Who can blame him? Harper, 40, doesn't have time to grow couch-potato roots. When he's not tending to duties associated with owning all those Fellini's and La Fonda restaurants around town, he's hanging out with his girlfriend or helping raise his 9-year-old daughter, Barrie, who lives with her mother in a neighborhood north of Atlanta.

"She is my number one priority," he says of his daughter. "Then after that, I can get it together. Like President Clinton, I can compartmentalize."

Harper has been compartmentalizing a lot lately -- particularly in the creative department. Before he was a successful businessman, Harper was a songwriter and frontman for the band the Coolies. The gift has not wilted with Harper's venture in the moneymaking world. In fact, Harper's industrious musical talents are profiting nicely -- artistically if not monetarily.

To wit, some of the hats he's worn of late: Last year, he and his brother Mark Harper released their second children's storybook CD; he recently worked with the Subsonics on songs for a new album; he's currently working on a project he describes as a "Buena Vista Social Club" for reggae.

In the midst of all this activity, Harper has just unleashed his most recent project, a concept CD called Main Street, released on local label Terminus Records. Featuring drivin' n' cryin' frontman Kevn Kinney on lead vocals, the CD is a soundtrack to a movie that has never been made. It follows the downward spiral of a lawyer who lives on the corner of "inspiration and desperation."
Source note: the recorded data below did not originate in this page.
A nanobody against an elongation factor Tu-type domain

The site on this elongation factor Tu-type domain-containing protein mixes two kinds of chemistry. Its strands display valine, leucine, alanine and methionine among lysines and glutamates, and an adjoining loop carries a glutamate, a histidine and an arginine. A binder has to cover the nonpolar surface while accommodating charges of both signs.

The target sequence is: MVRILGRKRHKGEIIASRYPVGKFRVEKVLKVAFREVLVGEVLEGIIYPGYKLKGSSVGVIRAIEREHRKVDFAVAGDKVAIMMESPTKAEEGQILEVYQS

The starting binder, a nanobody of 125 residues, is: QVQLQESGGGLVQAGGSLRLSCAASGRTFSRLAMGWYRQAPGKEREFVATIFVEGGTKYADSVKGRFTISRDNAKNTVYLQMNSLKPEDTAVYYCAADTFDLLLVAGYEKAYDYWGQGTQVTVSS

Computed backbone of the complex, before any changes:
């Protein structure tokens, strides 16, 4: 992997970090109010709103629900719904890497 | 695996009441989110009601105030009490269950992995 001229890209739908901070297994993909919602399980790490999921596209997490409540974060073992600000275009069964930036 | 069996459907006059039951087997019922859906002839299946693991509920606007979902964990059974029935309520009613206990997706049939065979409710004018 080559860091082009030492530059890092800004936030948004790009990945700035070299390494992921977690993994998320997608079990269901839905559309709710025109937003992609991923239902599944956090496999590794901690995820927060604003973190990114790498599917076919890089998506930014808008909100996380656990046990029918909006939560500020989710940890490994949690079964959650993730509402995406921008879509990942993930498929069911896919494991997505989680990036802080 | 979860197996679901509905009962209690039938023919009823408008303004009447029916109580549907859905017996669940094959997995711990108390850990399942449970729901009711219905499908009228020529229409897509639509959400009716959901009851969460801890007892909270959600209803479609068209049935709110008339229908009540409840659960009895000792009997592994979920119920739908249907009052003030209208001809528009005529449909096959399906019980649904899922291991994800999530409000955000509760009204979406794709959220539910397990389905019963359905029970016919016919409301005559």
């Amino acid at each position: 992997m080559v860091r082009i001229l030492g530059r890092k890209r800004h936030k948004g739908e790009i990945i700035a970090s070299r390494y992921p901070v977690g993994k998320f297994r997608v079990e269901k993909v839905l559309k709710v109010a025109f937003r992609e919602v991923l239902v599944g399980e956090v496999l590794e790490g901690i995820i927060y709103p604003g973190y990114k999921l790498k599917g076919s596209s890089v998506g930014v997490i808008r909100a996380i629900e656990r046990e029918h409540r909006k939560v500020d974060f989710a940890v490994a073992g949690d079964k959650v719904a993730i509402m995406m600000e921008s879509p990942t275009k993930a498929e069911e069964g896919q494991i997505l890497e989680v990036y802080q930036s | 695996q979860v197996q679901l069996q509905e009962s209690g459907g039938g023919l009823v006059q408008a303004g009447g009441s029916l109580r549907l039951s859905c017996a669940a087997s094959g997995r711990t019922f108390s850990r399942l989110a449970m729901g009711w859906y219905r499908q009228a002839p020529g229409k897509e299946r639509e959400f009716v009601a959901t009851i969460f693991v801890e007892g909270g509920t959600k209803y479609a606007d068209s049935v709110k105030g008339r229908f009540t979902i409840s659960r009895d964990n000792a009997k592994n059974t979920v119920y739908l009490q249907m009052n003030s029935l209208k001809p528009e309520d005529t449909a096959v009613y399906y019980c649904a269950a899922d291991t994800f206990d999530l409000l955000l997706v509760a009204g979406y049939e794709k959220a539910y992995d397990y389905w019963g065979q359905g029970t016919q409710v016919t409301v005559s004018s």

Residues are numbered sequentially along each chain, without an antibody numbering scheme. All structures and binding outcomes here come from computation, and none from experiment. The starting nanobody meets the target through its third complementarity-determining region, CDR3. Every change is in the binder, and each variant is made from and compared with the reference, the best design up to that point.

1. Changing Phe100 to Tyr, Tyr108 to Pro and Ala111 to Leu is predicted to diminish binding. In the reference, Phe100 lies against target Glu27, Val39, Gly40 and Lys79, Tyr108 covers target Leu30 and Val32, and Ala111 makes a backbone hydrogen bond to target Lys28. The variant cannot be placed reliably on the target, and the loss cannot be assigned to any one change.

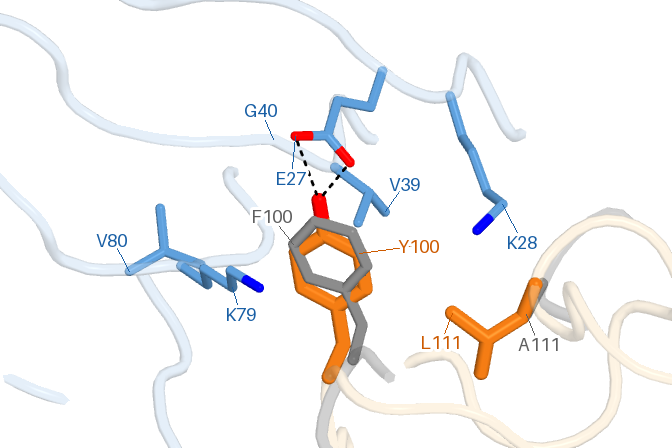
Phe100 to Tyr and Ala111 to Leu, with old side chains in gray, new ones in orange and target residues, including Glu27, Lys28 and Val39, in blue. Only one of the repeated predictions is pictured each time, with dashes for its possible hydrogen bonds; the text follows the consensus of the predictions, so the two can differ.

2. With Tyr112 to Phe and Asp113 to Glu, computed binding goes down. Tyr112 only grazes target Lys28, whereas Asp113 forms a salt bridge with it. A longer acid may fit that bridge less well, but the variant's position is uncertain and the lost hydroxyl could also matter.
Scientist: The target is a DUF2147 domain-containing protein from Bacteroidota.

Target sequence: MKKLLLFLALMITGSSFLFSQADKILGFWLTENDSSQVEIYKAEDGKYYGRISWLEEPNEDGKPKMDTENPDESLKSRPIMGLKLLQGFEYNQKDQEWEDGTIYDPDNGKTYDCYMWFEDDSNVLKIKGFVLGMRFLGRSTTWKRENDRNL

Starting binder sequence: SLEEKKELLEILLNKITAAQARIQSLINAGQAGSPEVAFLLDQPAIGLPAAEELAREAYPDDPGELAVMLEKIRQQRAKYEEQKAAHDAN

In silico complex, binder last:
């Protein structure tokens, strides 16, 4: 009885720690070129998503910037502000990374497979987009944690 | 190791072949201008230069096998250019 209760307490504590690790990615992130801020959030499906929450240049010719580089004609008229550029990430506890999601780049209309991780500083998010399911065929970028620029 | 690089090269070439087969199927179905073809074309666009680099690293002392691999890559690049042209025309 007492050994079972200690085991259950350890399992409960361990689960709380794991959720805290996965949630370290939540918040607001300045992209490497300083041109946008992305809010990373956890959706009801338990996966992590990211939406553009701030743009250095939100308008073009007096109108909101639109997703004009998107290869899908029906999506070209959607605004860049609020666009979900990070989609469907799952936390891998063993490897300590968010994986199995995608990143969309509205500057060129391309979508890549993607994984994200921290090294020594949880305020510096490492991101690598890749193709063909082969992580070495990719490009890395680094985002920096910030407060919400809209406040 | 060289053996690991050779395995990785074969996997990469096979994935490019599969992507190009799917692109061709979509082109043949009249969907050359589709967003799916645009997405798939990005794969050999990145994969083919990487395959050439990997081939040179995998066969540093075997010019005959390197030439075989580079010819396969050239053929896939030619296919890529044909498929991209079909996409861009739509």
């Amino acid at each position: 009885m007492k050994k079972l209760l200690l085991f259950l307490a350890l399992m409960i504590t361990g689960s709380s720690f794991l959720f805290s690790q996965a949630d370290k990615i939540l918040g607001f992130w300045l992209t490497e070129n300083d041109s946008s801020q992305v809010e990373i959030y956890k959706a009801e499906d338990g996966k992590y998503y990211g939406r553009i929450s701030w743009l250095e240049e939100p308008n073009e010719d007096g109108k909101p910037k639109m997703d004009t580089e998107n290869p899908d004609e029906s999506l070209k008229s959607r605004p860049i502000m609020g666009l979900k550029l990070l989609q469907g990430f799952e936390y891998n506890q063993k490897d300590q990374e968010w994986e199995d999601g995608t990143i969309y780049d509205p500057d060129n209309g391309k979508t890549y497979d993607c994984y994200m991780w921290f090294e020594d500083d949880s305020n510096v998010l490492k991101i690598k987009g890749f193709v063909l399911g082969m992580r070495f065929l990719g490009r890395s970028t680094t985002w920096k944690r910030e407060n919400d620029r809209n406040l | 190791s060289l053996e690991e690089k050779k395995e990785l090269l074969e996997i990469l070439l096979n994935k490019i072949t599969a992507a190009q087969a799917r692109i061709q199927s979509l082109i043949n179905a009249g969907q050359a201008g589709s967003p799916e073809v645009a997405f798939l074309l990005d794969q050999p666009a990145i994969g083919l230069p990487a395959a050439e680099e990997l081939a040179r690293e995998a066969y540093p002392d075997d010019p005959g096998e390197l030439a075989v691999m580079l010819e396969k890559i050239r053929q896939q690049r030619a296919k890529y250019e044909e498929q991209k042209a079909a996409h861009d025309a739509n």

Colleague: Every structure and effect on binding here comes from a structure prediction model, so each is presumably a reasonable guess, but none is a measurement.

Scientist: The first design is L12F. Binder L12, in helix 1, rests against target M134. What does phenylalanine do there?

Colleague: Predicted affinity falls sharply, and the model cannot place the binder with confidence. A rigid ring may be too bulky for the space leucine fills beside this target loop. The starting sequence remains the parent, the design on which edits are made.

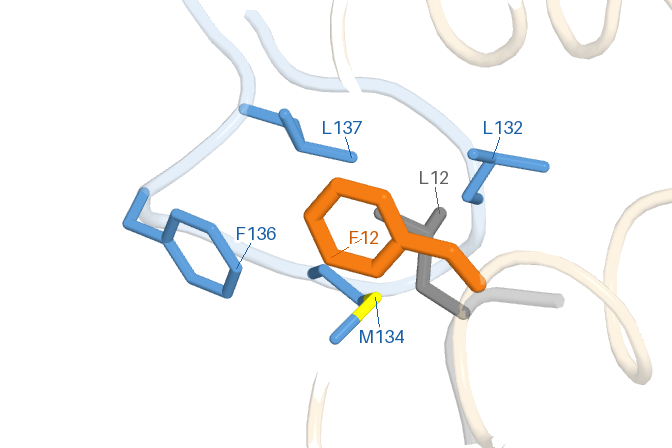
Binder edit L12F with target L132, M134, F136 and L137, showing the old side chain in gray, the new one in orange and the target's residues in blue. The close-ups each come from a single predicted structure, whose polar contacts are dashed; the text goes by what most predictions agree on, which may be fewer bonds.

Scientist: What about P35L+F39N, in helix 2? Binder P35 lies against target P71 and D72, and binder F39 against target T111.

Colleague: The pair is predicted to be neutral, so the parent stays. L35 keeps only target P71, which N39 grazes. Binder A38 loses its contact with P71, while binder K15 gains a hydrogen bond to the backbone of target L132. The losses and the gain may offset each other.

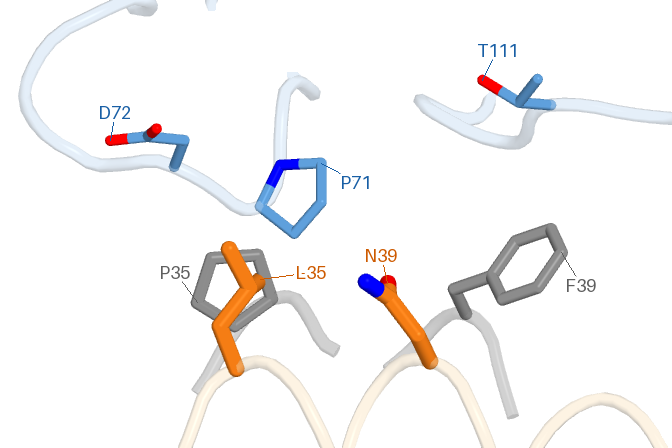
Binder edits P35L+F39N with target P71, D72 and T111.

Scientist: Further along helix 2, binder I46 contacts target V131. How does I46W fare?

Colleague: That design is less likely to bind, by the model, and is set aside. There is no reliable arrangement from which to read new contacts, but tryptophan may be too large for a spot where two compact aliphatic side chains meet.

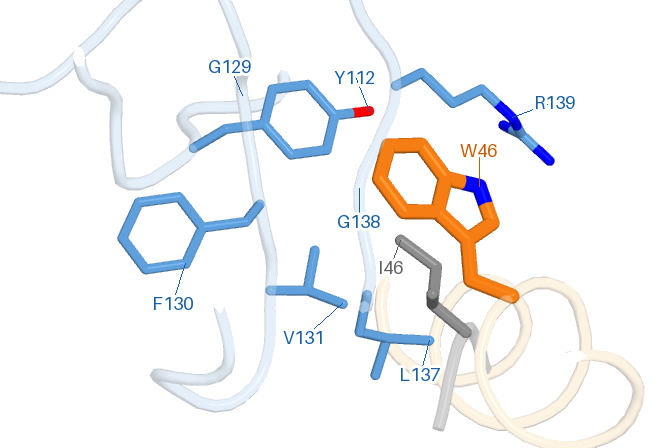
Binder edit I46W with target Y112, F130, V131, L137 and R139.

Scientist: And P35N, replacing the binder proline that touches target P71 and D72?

The title track includes the melancholy idyll, "There's no such place as Main Street/Where the sun shines all the time/ And birds sing like only birds can sing/When they're singing in your mind." Main Street might not exist, but clearly it exists in Harper's mind, and on CD.

Harper says the recent spate of movie soundtracks "that have absolutely nothing to do with the movie," sparked the idea for Main Street. "They exist just to get this band and this band and this band exposed. So what I wanted to do was alter that so completely. It's a soundtrack that has everything to do with the movie, but the movie doesn't exist."

He wrote the entire CD, including snippets of dialogue, with Kinney in mind for the lead role (locals such as Col. Bruce Hampton and the Subsonics' Buffi Aguero make spoken cameos as well). Harper calls Kinney "the best singer in town."

"To me, he comes across as so sincere," Harper says of his longtime friend. "He really gets into character and he feels it. He's so unique. He's got so much character in his voice."

Harper is pleased with the finished product. "It does convey what I wanted," he says modestly.

But to loiter on Main Street is to miss the whole point of Harper. This is not a guy who loiters for too long on anything. He becomes obsessed with a flash of inspiration, he gives birth to it and he moves on. When talking to Harper, subjects of conversation never linger for more than a minute. He's always reminded of ideas he still has yet to bring to life. "I've got a hundred that don't happen, and I really get down on myself," he says. "I'm like, 'Damn, I've got to do this.'"

Among Harper's unconsummated brainstorms are a screenplay for the next Austin Powers movie that involves a guy named Brownfinger who falls for the shaggy spy; a comedic cooking show called "Look at That Idiot"; and a computerized game (not unlike those Japanese ones you have to baby-sit) where characters are sent to prison.

"You get your sentence and you make a decision whether you want to be a punk or a whatever, who you want to align yourself with," says Harper of his game idea. "Then you have to check on your status every day. Say you get sentenced to five years, out in two. That means your game will last two years. Then you get probation, unless you get killed. If you don't check on your game, chances are some horrible stuff is going to happen."

Harper smiles as he says this. Ideas are the currency of his world.

For now, though, he's concentrating on the reggae album, which is being recorded in his home studio. The presence of his daughter is always there, too. Like her dad, Barrie has a creative streak. Her drawings, bright renderings of animals, people or landscapes, adorn the walls of Harper's home. They shine an innocent aura over Harper when he's making music or simply writing down his latest thought.

Barrie's existence in Harper's world, in fact, seems to put into perspective his chase to make all ideas tangible.

"I've got the luxury of time," he says. "I'll get around to it."